**Task statement**:
Below are the records to transcribe exactly; do not include any images.

**Data shown**:

<<<<

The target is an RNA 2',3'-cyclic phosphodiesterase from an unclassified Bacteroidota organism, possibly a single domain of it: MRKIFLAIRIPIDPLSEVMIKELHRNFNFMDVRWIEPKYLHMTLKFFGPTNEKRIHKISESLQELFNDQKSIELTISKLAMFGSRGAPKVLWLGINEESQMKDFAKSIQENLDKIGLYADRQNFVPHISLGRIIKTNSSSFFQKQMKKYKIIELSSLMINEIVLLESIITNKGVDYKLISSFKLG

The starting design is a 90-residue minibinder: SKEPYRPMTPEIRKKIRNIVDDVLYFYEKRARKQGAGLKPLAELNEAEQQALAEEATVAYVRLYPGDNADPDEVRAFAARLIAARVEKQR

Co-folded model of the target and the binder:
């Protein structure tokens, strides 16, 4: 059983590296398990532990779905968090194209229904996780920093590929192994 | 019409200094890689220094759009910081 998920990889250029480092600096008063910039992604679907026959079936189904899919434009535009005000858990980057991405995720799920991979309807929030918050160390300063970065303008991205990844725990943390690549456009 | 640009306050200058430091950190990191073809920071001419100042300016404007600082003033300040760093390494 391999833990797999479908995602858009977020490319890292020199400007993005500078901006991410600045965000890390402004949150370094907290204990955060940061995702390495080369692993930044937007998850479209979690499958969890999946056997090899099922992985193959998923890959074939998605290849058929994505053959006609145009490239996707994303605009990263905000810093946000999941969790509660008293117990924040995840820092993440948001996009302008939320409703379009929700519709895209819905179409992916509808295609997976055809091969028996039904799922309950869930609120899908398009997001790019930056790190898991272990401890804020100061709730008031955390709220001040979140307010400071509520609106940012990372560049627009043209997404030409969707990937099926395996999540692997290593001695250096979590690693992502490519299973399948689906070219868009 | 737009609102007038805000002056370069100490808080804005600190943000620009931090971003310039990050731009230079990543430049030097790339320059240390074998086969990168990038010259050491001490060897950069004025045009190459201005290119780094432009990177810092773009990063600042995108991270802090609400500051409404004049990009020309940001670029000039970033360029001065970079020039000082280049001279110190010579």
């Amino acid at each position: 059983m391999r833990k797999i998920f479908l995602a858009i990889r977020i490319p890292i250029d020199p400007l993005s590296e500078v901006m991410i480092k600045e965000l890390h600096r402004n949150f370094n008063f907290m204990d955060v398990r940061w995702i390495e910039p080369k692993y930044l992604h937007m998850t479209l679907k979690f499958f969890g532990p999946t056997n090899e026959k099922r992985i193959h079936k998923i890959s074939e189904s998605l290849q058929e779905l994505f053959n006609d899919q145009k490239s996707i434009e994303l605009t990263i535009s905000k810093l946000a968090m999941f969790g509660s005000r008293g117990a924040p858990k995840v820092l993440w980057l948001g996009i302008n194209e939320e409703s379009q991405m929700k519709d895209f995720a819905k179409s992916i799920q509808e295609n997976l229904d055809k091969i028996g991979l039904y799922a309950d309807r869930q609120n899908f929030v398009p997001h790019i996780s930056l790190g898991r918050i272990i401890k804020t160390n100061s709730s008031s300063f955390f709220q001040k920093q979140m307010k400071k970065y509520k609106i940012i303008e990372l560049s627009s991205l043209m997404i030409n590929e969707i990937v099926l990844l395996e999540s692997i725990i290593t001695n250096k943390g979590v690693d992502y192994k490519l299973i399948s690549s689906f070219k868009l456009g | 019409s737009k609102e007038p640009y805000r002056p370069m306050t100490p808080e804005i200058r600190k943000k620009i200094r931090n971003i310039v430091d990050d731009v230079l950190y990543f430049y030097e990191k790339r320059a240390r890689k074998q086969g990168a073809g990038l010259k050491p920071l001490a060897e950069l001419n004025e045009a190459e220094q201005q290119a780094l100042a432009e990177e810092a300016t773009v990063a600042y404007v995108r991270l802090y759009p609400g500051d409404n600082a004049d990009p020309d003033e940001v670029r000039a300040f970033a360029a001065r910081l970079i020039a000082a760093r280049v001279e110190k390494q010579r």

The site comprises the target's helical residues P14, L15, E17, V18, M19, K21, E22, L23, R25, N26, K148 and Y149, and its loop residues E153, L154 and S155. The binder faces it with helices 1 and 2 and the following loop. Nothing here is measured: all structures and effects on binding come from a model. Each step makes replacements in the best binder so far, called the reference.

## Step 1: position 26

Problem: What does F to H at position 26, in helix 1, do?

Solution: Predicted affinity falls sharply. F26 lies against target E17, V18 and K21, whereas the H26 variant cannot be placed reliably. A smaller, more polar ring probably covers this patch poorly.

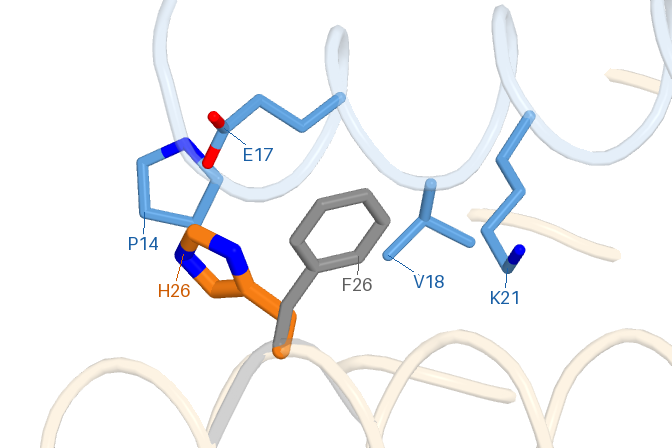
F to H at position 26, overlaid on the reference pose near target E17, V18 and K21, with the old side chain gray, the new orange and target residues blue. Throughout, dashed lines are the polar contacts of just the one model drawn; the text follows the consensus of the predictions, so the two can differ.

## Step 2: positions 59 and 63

>>>>

**Task solution**:
The target is an RNA 2',3'-cyclic phosphodiesterase from an unclassified Bacteroidota organism, possibly a single domain of it: MRKIFLAIRIPIDPLSEVMIKELHRNFNFMDVRWIEPKYLHMTLKFFGPTNEKRIHKISESLQELFNDQKSIELTISKLAMFGSRGAPKVLWLGINEESQMKDFAKSIQENLDKIGLYADRQNFVPHISLGRIIKTNSSSFFQKQMKKYKIIELSSLMINEIVLLESIITNKGVDYKLISSFKLG

The starting design is a 90-residue minibinder: SKEPYRPMTPEIRKKIRNIVDDVLYFYEKRARKQGAGLKPLAELNEAEQQALAEEATVAYVRLYPGDNADPDEVRAFAARLIAARVEKQR

Co-folded model of the target and the binder:
């Protein structure tokens, strides 16, 4: 059983590296398990532990779905968090194209229904996780920093590929192994 | 019409200094890689220094759009910081 998920990889250029480092600096008063910039992604679907026959079936189904899919434009535009005000858990980057991405995720799920991979309807929030918050160390300063970065303008991205990844725990943390690549456009 | 640009306050200058430091950190990191073809920071001419100042300016404007600082003033300040760093390494 391999833990797999479908995602858009977020490319890292020199400007993005500078901006991410600045965000890390402004949150370094907290204990955060940061995702390495080369692993930044937007998850479209979690499958969890999946056997090899099922992985193959998923890959074939998605290849058929994505053959006609145009490239996707994303605009990263905000810093946000999941969790509660008293117990924040995840820092993440948001996009302008939320409703379009929700519709895209819905179409992916509808295609997976055809091969028996039904799922309950869930609120899908398009997001790019930056790190898991272990401890804020100061709730008031955390709220001040979140307010400071509520609106940012990372560049627009043209997404030409969707990937099926395996999540692997290593001695250096979590690693992502490519299973399948689906070219868009 | 737009609102007038805000002056370069100490808080804005600190943000620009931090971003310039990050731009230079990543430049030097790339320059240390074998086969990168990038010259050491001490060897950069004025045009190459201005290119780094432009990177810092773009990063600042995108991270802090609400500051409404004049990009020309940001670029000039970033360029001065970079020039000082280049001279110190010579």
């Amino acid at each position: 059983m391999r833990k797999i998920f479908l995602a858009i990889r977020i490319p890292i250029d020199p400007l993005s590296e500078v901006m991410i480092k600045e965000l890390h600096r402004n949150f370094n008063f907290m204990d955060v398990r940061w995702i390495e910039p080369k692993y930044l992604h937007m998850t479209l679907k979690f499958f969890g532990p999946t056997n090899e026959k099922r992985i193959h079936k998923i890959s074939e189904s998605l290849q058929e779905l994505f053959n006609d899919q145009k490239s996707i434009e994303l605009t990263i535009s905000k810093l946000a968090m999941f969790g509660s005000r008293g117990a924040p858990k995840v820092l993440w980057l948001g996009i302008n194209e939320e409703s379009q991405m929700k519709d895209f995720a819905k179409s992916i799920q509808e295609n997976l229904d055809k091969i028996g991979l039904y799922a309950d309807r869930q609120n899908f929030v398009p997001h790019i996780s930056l790190g898991r918050i272990i401890k804020t160390n100061s709730s008031s300063f955390f709220q001040k920093q979140m307010k400071k970065y509520k609106i940012i303008e990372l560049s627009s991205l043209m997404i030409n590929e969707i990937v099926l990844l395996e999540s692997i725990i290593t001695n250096k943390g979590v690693d992502y192994k490519l299973i399948s690549s689906f070219k868009l456009g | 019409s737009k609102e007038p640009y805000r002056p370069m306050t100490p808080e804005i200058r600190k943000k620009i200094r931090n971003i310039v430091d990050d731009v230079l950190y990543f430049y030097e990191k790339r320059a240390r890689k074998q086969g990168a073809g990038l010259k050491p920071l001490a060897e950069l001419n004025e045009a190459e220094q201005q290119a780094l100042a432009e990177e810092a300016t773009v990063a600042y404007v995108r991270l802090y759009p609400g500051d409404n600082a004049d990009p020309d003033e940001v670029r000039a300040f970033a360029a001065r910081l970079i020039a000082a760093r280049v001279e110190k390494q010579r």

The site comprises the target's helical residues P14, L15, E17, V18, M19, K21, E22, L23, R25, N26, K148 and Y149, and its loop residues E153, L154 and S155. The binder faces it with helices 1 and 2 and the following loop. Nothing here is measured: all structures and effects on binding come from a model. Each step makes replacements in the best binder so far, called the reference.

## Step 1: position 26

Problem: What does F to H at position 26, in helix 1, do?

Solution: Predicted affinity falls sharply. F26 lies against target E17, V18 and K21, whereas the H26 variant cannot be placed reliably. A smaller, more polar ring probably covers this patch poorly.

F to H at position 26, overlaid on the reference pose near target E17, V18 and K21, with the old side chain gray, the new orange and target residues blue. Throughout, dashed lines are the polar contacts of just the one model drawn; the text follows the consensus of the predictions, so the two can differ.

## Step 2: positions 59 and 63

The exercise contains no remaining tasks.